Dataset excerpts
· · · · ·
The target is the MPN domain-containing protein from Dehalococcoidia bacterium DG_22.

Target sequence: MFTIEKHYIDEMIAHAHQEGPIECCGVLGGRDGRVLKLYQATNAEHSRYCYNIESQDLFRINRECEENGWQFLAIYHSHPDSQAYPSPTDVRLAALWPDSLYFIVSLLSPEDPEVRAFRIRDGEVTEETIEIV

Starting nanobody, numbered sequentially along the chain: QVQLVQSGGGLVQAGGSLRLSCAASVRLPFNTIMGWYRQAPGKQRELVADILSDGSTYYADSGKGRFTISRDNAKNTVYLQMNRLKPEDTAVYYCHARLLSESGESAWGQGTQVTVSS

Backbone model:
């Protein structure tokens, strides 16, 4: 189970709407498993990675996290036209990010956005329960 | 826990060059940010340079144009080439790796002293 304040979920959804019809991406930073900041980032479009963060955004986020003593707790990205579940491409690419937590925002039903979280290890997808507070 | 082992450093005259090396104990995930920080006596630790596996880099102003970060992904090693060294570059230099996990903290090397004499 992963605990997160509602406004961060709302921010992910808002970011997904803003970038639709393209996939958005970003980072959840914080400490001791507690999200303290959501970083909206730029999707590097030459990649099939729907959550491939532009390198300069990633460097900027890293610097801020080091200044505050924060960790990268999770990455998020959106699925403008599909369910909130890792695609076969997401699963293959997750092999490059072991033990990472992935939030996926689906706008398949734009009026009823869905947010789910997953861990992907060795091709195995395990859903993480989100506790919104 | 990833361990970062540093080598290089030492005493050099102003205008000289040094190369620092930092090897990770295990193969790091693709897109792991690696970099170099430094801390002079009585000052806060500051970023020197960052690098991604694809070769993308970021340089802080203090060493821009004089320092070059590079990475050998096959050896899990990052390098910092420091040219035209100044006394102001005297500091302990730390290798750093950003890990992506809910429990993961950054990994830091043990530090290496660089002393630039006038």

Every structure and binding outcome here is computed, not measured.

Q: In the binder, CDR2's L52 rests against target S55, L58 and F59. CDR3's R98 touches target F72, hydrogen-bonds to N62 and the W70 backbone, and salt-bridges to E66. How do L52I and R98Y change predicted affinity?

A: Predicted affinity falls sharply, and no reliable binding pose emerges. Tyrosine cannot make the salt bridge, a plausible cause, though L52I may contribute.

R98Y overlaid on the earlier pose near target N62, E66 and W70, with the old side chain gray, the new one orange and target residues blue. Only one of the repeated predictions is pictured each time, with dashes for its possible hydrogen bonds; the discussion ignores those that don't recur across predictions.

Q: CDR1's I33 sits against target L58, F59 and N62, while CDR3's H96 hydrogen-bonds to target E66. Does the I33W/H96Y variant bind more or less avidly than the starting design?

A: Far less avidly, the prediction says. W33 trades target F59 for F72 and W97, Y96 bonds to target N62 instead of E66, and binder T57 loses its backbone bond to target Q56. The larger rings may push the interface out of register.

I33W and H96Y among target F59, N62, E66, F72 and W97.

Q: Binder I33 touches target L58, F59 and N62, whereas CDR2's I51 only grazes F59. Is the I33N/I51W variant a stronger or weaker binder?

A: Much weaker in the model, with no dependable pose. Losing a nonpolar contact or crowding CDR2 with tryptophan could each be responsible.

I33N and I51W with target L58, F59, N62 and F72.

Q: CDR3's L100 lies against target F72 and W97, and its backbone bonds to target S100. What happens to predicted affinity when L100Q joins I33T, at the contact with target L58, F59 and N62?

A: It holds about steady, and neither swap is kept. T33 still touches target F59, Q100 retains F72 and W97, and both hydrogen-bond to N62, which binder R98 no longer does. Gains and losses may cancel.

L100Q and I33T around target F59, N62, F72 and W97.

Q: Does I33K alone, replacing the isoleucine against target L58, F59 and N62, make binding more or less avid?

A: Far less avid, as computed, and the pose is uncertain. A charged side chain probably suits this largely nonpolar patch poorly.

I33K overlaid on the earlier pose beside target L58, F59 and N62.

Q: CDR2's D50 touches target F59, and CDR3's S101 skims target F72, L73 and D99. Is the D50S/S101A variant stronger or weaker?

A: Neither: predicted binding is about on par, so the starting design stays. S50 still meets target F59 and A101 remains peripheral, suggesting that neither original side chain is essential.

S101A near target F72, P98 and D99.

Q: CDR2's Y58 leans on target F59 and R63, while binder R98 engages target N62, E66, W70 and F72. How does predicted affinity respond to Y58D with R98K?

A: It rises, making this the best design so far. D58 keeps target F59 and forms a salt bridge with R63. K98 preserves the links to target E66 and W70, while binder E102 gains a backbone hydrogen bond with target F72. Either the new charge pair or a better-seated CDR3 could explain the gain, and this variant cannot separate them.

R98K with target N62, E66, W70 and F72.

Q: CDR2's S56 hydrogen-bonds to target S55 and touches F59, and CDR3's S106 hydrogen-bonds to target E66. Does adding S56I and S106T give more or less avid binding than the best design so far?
· · · · ·
All lines from the one that contains "A: It rises, making" to the end of the records above are to be copied exactly; leave out the rest.

A: It rises, making this the best design so far. D58 keeps target F59 and forms a salt bridge with R63. K98 preserves the links to target E66 and W70, while binder E102 gains a backbone hydrogen bond with target F72. Either the new charge pair or a better-seated CDR3 could explain the gain, and this variant cannot separate them.

R98K with target N62, E66, W70 and F72.

Q: CDR2's S56 hydrogen-bonds to target S55 and touches F59, and CDR3's S106 hydrogen-bonds to target E66. Does adding S56I and S106T give more or less avid binding than the best design so far?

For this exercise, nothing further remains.